In February 2019, Sunrise agreed on the acquisition of UPC Switzerland from Liberty Global for CHF6.3 billion, pending financing and approval of the Swiss trade commission. On 27 February 2019, Sunrise Communications announced the planned acquisition of UPC Switzerland from the British media group Liberty Global for CHF 6.3 billion (around EUR 5.5 billion). Shortly after the agreement was signed, the main shareholder Freenet demanded renegotiations. The takeover application was examined by the Competition Commission and approved unconditionally. In September 2019, the Competition Commission granted its approval. The next step was for Sunrise shareholders to agree to the required capital increase. When it became clear in October 2019 that the takeover deal would not receive a majority of shareholder votes, the extraordinary general meeting was cancelled and the contract with Liberty Global, the owner of UPC, was terminated. As of 12 November 2019, Sunrise canceled the share purchase agreement with Liberty Global.

At the end of May 2020, it became known that Sunrise was able to achieve partial success in a far-reaching lawsuit against Swisscom regarding the allegation of abuse of its dominant position in the market for broadband Internet access (ADSL) in the years 2001 to 2007 and their resulting pricing policy. This allegation was confirmed by the Swiss Competition Commission in 2009 and Swisscom was subsequently fined around CHF 220 million.
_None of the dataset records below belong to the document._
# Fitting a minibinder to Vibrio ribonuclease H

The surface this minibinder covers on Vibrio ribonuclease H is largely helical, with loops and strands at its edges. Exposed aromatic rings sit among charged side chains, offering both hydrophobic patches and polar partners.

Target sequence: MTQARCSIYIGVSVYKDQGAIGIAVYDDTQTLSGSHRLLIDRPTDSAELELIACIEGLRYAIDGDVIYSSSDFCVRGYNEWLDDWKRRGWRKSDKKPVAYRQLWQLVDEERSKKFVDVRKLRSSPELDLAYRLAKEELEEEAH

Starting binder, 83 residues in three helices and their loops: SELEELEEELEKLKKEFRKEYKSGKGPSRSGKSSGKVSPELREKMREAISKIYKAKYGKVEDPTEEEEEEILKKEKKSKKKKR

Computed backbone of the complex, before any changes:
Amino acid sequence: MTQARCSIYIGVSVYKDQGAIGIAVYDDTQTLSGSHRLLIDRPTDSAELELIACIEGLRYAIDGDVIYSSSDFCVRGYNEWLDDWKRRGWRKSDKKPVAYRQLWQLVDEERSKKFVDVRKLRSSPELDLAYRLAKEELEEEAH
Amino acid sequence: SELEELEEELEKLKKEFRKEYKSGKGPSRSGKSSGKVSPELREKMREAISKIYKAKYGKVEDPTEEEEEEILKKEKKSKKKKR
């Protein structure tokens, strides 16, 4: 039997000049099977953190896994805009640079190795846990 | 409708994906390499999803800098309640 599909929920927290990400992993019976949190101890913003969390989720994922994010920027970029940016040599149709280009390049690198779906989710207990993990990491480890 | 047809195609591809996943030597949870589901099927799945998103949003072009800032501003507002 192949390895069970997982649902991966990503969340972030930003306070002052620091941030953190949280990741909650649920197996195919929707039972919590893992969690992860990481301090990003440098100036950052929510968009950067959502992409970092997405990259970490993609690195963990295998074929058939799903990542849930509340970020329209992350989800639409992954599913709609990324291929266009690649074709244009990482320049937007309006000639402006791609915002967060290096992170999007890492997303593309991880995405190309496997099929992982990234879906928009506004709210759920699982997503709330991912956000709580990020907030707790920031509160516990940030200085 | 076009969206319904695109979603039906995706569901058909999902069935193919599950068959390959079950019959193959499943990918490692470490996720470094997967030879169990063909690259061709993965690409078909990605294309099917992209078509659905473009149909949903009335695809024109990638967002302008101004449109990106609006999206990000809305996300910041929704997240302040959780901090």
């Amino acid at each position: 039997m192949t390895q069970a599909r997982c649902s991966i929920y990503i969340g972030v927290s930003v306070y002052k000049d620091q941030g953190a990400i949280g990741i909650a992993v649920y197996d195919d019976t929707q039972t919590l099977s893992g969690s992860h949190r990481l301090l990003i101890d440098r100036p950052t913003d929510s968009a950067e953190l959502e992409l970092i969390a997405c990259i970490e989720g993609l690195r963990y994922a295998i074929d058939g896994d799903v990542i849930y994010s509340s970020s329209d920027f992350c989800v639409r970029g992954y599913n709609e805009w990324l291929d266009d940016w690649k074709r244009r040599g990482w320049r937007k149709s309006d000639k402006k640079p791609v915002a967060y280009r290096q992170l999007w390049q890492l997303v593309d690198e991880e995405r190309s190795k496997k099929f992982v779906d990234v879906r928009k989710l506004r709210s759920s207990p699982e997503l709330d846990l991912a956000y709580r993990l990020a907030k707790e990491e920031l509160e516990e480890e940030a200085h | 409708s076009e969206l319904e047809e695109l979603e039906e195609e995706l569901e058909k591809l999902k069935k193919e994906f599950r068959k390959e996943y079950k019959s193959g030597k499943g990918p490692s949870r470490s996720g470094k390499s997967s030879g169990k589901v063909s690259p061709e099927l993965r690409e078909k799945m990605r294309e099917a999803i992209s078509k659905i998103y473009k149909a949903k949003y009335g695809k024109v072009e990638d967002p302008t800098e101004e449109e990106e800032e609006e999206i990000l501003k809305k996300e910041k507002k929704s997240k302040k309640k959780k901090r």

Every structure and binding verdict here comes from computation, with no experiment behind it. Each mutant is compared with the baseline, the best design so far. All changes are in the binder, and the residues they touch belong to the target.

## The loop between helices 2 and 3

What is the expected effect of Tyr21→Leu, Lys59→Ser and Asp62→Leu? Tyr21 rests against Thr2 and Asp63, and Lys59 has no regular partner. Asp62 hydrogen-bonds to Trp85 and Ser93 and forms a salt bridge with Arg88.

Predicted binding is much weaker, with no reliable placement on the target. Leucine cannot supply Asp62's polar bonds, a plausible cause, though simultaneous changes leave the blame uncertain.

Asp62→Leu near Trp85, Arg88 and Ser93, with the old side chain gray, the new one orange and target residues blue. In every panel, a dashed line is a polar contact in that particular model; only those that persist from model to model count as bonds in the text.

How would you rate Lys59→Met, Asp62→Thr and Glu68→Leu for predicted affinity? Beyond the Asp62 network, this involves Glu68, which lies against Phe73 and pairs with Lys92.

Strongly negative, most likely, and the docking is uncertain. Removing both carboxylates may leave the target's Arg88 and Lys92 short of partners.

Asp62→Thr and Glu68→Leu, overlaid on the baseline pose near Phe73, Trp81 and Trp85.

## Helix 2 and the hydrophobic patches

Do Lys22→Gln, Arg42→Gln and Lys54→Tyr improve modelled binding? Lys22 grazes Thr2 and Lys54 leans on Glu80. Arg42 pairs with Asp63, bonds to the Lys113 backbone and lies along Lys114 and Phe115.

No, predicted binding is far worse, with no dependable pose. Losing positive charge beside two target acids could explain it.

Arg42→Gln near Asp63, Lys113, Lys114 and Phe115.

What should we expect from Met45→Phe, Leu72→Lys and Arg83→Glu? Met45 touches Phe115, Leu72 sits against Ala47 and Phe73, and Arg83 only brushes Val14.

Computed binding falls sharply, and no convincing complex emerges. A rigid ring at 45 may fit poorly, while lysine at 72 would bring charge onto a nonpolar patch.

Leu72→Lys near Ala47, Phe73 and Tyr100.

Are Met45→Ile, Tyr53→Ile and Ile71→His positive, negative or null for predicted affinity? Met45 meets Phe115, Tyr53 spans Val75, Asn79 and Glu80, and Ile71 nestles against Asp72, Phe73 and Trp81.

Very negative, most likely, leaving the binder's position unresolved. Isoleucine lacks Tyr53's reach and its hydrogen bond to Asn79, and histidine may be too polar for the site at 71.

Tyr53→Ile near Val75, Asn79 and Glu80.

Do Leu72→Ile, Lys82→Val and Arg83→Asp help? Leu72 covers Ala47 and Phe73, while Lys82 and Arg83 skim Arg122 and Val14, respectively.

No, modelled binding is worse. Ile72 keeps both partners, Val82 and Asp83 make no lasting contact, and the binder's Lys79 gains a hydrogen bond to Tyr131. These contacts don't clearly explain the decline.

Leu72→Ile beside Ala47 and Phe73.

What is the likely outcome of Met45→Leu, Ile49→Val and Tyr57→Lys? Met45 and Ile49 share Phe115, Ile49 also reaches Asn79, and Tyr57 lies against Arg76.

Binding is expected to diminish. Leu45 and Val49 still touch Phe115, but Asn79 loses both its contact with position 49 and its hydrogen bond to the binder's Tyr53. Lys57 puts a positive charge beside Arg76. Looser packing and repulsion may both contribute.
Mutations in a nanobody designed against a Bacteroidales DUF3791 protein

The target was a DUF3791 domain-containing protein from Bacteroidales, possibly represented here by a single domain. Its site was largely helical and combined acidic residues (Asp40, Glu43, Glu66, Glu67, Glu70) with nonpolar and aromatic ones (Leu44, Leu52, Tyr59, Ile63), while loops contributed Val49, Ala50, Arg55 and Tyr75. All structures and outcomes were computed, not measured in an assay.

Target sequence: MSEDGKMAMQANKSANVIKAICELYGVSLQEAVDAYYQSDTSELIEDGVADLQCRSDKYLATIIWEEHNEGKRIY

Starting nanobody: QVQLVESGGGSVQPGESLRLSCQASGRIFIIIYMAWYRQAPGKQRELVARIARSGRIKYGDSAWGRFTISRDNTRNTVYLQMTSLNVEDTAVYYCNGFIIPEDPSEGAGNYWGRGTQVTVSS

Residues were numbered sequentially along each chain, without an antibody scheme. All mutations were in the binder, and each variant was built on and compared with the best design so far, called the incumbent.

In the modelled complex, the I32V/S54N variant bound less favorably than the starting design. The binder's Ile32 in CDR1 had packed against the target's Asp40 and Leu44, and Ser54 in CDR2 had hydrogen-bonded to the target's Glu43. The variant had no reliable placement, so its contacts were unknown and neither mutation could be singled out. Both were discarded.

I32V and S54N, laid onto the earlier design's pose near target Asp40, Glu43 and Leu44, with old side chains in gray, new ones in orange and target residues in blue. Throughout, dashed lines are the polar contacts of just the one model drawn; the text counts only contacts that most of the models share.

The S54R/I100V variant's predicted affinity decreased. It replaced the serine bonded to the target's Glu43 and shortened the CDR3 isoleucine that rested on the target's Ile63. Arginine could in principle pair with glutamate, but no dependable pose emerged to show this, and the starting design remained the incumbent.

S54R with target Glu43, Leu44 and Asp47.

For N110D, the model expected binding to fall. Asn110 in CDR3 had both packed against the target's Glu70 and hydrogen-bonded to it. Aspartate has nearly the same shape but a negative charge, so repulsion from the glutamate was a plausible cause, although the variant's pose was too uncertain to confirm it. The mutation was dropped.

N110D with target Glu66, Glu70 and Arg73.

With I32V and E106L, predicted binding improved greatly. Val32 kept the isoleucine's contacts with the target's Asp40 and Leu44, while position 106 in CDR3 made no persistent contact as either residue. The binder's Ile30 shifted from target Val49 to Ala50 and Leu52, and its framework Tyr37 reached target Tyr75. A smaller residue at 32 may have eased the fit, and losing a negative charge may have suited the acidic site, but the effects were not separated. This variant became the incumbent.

Swisscom lodged an appeal but the appeal court confirmed the judgement in a slightly milder form. Sunrise had demanded damages totalling CHF 350 million excluding interest. In August 2020, Liberty Global announced that it will be acquiring Sunrise for $7.4 billion. Liberty Global attempted to buy Sunrise multiple times before; This was completed in November 2020. In November 2024, Liberty Global announced the completion of the spin-off transaction of Sunrise. This transaction resulted in Sunrise becoming an independent public entity, operating autonomously in the Swiss telecommunications market. The move allowed Liberty Global shareholders to participate directly in Sunrise's future performance. In November 2024 it returned to the Swiss stock market, and was valued at $3.26 billion. It had previously been listed from 2015 to 2021. It listed on the SIX exchange in Zurich.